The administration is actually undertaking two reviews, according to Ms. Harf: a “legal review” of what aid programs might be limited by US law that prohibits military assistance in the case of a military coup against a democratically elected government; and a “broad review” of US policy toward Egypt and whether or not aid should proceed given conditions on the ground in Egypt and US national interests. 

The Obama administration has already halted the planned delivery to Egypt of F-16 fighter jets, and the president announced last Friday the cancellation of a joint US-Egypt military exercise planned for September.

But it remains unclear what if any leverage such moves, which amount to a rebuke of Egypt’s military rulers, give the US.

For one thing, the initial limited rebukes of Egypt and the broader policy review come as others in the region – including US partners Saudi Arabia, Kuwait, and even Israel – have pledged to make up for any lost aid and decreased military cooperation Egypt incurs as a result of its crackdown on the Muslim Brotherhood.

The military rulers’ string of recent actions – including Tuesday’s arrest of the Muslim Brotherhood’s spiritual leader, and preparations to ban again an organization that only since former President Hosni Mubarak’s ouster in 2011 was allowed to participate in elections – indicate clearly which of Egypt’s outside partners have the leadership’s ear.

That reality is not news to the Obama administration, Katulis of the Center for American Progress says. “Very few people in the administration are under the illusion that any of the actions we’ve already taken, or the actions we’re likely to take, will have much influence on the domestic political situation,” he says.

That view echoes some of the few candid statements out of the administration, including from Defense Secretary Chuck Hagel, who said Tuesday, “Our ability to influence the outcome in Egypt is limited.” He added, “It’s up to the Egyptian people.… It will be their responsibility to sort this out.”

The Obama administration is under no illusions that “holding back all the aid would somehow increase the likelihood of [Egypt] … returning to a path towards democracy,” Katulis says.

What is driving the administration’s very careful response to Egypt is a pragmatic assessment that a top-to-bottom redo of relations with Egypt could have a wide impact on US national security interests in a critical region of the world.

“What they are concerned about is a regional security strategy the US has long relied on – and to what extent that strategy depends on the cooperative relationship with the Egyptian military that we have maintained for decades,” Katulis says.

Caution toward decisions that could alter significantly the security of a critical region is understandable.

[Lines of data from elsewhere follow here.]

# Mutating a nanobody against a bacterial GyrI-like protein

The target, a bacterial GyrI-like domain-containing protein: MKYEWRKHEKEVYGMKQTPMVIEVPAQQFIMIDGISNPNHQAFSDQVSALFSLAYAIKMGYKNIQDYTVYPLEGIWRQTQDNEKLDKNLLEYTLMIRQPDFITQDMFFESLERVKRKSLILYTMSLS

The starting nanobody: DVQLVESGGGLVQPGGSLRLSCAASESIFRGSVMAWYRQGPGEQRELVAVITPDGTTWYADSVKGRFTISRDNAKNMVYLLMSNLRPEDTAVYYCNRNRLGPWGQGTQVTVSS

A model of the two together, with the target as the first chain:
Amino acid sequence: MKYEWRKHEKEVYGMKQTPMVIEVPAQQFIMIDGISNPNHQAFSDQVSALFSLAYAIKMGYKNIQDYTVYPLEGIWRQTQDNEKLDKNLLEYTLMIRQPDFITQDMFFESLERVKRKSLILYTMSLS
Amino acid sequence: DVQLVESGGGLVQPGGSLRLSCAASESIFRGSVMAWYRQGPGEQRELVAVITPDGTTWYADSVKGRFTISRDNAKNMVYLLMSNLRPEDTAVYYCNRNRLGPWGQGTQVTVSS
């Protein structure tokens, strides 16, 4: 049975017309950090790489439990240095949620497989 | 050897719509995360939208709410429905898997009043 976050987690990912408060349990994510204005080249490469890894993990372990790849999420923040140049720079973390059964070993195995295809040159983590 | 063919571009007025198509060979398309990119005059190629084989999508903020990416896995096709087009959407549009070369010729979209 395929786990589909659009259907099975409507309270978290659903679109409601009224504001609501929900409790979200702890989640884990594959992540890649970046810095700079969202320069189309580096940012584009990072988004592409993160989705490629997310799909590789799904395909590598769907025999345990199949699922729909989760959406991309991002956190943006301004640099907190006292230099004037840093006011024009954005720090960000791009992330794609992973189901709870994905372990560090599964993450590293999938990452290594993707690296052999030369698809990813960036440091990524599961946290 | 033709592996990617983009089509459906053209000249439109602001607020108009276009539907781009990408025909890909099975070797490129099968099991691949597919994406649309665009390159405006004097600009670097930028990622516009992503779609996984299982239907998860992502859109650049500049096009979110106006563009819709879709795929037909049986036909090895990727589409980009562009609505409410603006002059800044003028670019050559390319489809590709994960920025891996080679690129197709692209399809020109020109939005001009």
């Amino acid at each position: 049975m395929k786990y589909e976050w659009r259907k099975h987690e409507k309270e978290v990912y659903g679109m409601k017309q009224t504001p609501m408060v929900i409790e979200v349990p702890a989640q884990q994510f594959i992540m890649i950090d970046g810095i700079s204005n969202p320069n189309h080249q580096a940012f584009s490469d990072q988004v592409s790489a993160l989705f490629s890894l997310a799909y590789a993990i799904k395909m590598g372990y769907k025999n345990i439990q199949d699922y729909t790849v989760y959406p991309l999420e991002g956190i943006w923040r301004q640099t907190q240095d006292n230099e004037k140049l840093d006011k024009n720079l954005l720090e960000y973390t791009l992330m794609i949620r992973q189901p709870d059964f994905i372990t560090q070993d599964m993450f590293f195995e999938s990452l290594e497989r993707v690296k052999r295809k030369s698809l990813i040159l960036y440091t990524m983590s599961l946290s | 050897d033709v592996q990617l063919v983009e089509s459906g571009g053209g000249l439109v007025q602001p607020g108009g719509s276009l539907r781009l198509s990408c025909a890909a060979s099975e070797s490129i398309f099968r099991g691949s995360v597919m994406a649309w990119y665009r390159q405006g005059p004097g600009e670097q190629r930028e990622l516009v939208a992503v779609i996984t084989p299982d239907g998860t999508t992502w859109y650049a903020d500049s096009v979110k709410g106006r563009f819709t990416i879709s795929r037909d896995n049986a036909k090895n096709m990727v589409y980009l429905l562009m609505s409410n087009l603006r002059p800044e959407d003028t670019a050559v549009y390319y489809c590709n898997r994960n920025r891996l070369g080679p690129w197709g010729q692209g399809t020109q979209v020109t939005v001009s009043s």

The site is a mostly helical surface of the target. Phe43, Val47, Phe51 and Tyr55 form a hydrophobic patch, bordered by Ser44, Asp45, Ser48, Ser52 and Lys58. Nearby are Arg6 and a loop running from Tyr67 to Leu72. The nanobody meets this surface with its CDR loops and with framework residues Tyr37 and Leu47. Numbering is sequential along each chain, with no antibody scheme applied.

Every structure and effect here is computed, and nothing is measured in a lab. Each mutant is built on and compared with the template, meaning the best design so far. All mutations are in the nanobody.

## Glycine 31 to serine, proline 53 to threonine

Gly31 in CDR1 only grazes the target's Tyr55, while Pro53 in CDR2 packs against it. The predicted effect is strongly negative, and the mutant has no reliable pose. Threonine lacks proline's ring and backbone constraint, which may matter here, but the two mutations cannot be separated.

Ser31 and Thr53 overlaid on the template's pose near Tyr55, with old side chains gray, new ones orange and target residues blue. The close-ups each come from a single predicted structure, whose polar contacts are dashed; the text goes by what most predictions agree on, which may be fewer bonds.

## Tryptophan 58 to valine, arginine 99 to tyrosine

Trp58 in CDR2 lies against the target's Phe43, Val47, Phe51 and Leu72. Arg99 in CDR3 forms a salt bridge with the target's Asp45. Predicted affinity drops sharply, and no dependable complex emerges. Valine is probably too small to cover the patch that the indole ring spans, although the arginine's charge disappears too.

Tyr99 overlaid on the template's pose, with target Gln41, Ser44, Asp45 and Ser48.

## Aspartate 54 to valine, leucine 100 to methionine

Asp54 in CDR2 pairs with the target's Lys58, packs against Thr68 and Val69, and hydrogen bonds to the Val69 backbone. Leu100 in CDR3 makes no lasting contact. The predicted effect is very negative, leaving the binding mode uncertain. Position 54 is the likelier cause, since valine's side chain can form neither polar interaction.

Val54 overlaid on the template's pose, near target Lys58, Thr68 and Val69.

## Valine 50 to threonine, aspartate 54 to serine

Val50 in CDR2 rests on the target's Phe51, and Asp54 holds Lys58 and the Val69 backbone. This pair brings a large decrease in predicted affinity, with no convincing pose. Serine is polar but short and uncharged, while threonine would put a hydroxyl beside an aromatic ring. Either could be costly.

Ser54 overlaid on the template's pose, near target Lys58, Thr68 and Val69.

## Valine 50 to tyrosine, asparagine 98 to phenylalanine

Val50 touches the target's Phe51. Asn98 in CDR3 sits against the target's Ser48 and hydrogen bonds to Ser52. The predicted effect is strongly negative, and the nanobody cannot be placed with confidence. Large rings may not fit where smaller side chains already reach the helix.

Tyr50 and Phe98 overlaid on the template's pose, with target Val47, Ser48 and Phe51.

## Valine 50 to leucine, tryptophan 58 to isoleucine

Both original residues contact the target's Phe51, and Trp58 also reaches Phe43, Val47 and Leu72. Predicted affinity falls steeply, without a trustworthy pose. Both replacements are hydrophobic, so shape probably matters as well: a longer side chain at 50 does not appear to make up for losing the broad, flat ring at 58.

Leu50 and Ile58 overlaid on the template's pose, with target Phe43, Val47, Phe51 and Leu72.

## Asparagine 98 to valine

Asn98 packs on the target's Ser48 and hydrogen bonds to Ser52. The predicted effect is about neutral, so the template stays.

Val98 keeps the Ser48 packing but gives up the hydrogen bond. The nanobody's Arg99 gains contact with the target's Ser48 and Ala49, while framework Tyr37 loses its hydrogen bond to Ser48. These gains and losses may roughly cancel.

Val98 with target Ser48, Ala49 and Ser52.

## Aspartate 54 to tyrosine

But Katulis says the US also needs to consider what value a partner that chooses a confrontational domestic path and descends into chaos will be to US national security concerns.

“If the Egyptian military pursues a course that leads to disarray,” he says, “what becomes of their determination and their ability to deal with something like the terrorist groups that are profiting from the situation to expand their activities?”